Triple Vision

How Was School Today: Part two of the History of Education for Canadians who are Blind, Deafblind and Partially Sighted

Episode Summary

Today the Triple Vision team continues with the series on education. In this series we are tracing the history of Canada’s schools for the blind and exploring some key themes around how effective these schools, as well as Canadian schools which undertook the integration of students who were blind and partially sighted, prepared these students for post-secondary study and beyond. In this second episode we talk to two past students of one of Canada’s oldest schools for the blind in Halifax. Terry Kelly attended the Halifax School for the Blind and started his music career in high school, and in 2003, he was appointed to the Order of Canada.

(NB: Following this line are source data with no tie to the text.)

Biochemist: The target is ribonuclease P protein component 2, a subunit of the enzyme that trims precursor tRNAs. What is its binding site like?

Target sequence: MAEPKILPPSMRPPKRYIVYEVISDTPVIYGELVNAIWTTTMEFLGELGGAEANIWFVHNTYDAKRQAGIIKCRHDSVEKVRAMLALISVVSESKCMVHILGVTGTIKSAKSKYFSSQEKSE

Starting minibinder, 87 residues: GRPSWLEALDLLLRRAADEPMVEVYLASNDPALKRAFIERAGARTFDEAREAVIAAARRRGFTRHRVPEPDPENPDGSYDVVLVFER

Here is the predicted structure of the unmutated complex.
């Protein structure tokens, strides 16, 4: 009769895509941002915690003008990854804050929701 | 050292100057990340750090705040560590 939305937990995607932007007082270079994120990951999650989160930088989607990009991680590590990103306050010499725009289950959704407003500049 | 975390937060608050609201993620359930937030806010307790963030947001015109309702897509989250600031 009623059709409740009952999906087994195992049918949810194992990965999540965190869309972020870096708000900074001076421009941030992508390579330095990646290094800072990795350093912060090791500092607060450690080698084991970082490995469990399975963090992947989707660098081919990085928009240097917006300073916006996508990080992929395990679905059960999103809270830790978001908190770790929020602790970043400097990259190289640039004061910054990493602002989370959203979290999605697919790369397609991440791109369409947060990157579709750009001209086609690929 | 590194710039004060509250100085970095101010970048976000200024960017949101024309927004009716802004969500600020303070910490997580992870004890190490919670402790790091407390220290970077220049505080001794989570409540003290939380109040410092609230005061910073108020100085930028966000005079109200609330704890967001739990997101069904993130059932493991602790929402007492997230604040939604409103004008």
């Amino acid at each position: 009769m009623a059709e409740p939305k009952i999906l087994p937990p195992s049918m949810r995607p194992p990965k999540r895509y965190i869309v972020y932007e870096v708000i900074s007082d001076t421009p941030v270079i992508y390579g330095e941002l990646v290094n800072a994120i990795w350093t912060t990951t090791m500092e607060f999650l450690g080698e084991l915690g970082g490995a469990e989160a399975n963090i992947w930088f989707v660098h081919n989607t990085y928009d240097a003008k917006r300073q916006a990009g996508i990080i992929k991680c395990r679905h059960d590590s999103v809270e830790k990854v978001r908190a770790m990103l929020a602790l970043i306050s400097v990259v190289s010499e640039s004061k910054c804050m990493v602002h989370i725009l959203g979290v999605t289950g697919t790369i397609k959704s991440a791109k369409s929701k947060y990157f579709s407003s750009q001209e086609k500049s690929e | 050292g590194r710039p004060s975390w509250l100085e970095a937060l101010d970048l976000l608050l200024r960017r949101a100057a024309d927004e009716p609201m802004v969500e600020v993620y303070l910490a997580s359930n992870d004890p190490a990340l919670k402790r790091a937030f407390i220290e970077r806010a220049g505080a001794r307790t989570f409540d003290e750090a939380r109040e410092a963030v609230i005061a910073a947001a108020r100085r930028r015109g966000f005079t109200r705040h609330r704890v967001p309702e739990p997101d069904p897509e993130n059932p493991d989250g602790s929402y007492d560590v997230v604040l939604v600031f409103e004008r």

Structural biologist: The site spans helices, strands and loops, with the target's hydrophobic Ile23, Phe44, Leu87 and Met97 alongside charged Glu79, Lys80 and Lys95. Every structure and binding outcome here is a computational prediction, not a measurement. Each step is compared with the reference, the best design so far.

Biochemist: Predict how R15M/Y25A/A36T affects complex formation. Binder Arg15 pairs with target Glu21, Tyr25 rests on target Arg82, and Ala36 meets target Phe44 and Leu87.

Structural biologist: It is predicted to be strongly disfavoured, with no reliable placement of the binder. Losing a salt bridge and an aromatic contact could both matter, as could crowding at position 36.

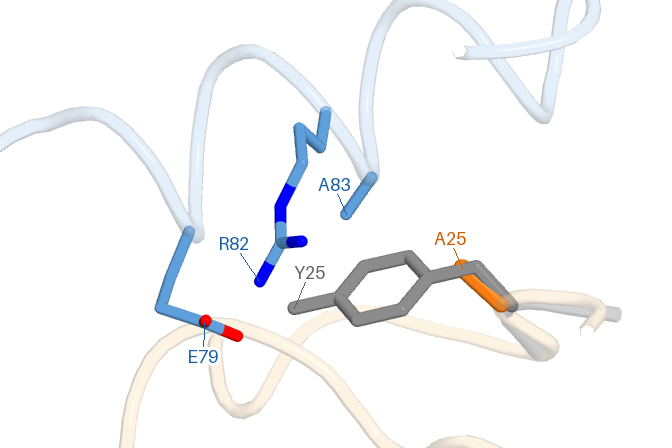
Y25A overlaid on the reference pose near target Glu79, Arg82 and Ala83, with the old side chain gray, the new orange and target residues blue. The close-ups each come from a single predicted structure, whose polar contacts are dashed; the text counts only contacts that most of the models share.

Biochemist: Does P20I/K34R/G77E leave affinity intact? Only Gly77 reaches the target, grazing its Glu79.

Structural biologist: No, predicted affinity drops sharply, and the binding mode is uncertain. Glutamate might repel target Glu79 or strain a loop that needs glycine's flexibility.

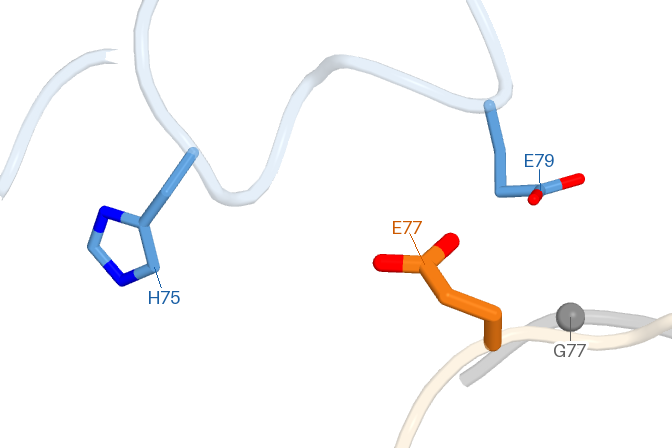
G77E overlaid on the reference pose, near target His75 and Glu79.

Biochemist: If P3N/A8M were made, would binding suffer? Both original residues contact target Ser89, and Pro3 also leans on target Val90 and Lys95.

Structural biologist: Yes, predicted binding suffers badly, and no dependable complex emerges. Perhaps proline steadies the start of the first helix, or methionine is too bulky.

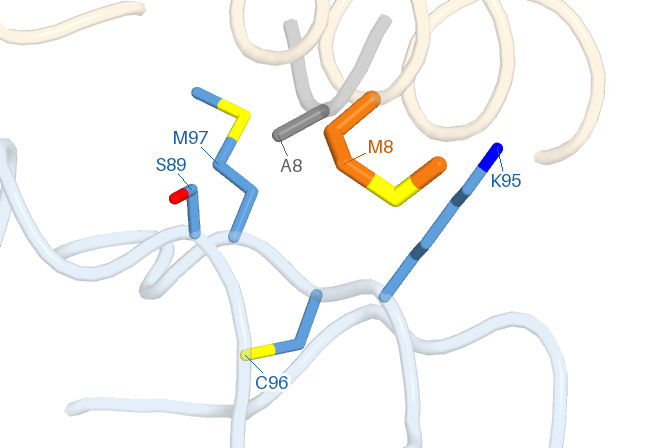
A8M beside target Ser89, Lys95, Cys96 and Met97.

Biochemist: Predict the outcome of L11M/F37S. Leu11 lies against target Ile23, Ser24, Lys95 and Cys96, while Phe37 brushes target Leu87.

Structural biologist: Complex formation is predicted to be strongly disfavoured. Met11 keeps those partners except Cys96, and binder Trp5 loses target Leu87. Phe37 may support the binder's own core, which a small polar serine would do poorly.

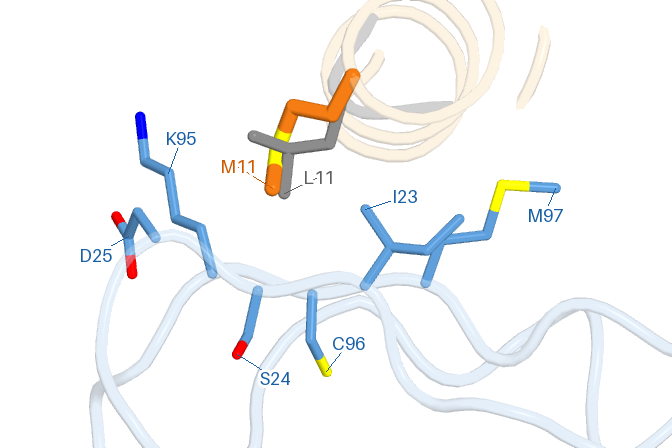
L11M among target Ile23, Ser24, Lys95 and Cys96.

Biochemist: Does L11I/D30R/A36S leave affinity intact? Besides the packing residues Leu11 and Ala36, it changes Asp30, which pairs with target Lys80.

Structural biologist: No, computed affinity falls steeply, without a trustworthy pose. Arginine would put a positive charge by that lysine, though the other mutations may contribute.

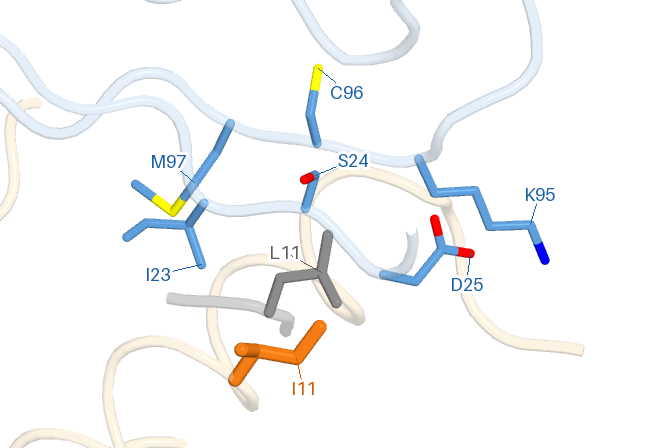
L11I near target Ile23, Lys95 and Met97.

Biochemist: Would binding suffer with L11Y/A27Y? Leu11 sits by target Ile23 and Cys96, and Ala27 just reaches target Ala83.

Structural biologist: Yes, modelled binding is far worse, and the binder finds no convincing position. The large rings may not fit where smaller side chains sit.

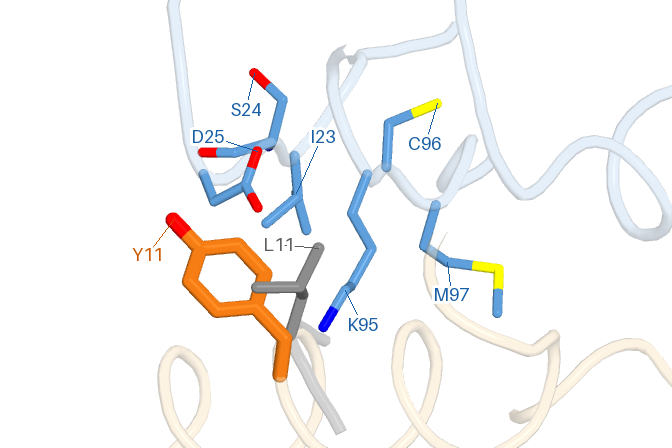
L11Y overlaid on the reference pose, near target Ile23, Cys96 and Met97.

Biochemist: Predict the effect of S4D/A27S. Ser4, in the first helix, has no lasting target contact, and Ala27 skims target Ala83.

Robert Mercer attended the School for the Blind in Halifax, and went on to get a Bachelor’s Degree from St. Mary’s University, and at the age of thirty, he was appointed National President and CEO for the CNIB. "One other thing about the school is that it taught me to be competitive. It's hard to create a full education platform for young children who are blind in a regular school. You can provide the itinerant teaching, and watch over to make sure that if you don't understand the mathematics that we can teach it in a different way, but all of the other skills are difficult. You can't teach people to play football in the backyard when they can't participate. But we played football, baseball, and we played soccer, and we did all kinds of things as blind children that we couldn't have done with children in a sighted school, for example. We changed the rules and we adapted the game to our own circumstance, but those things happened very naturally."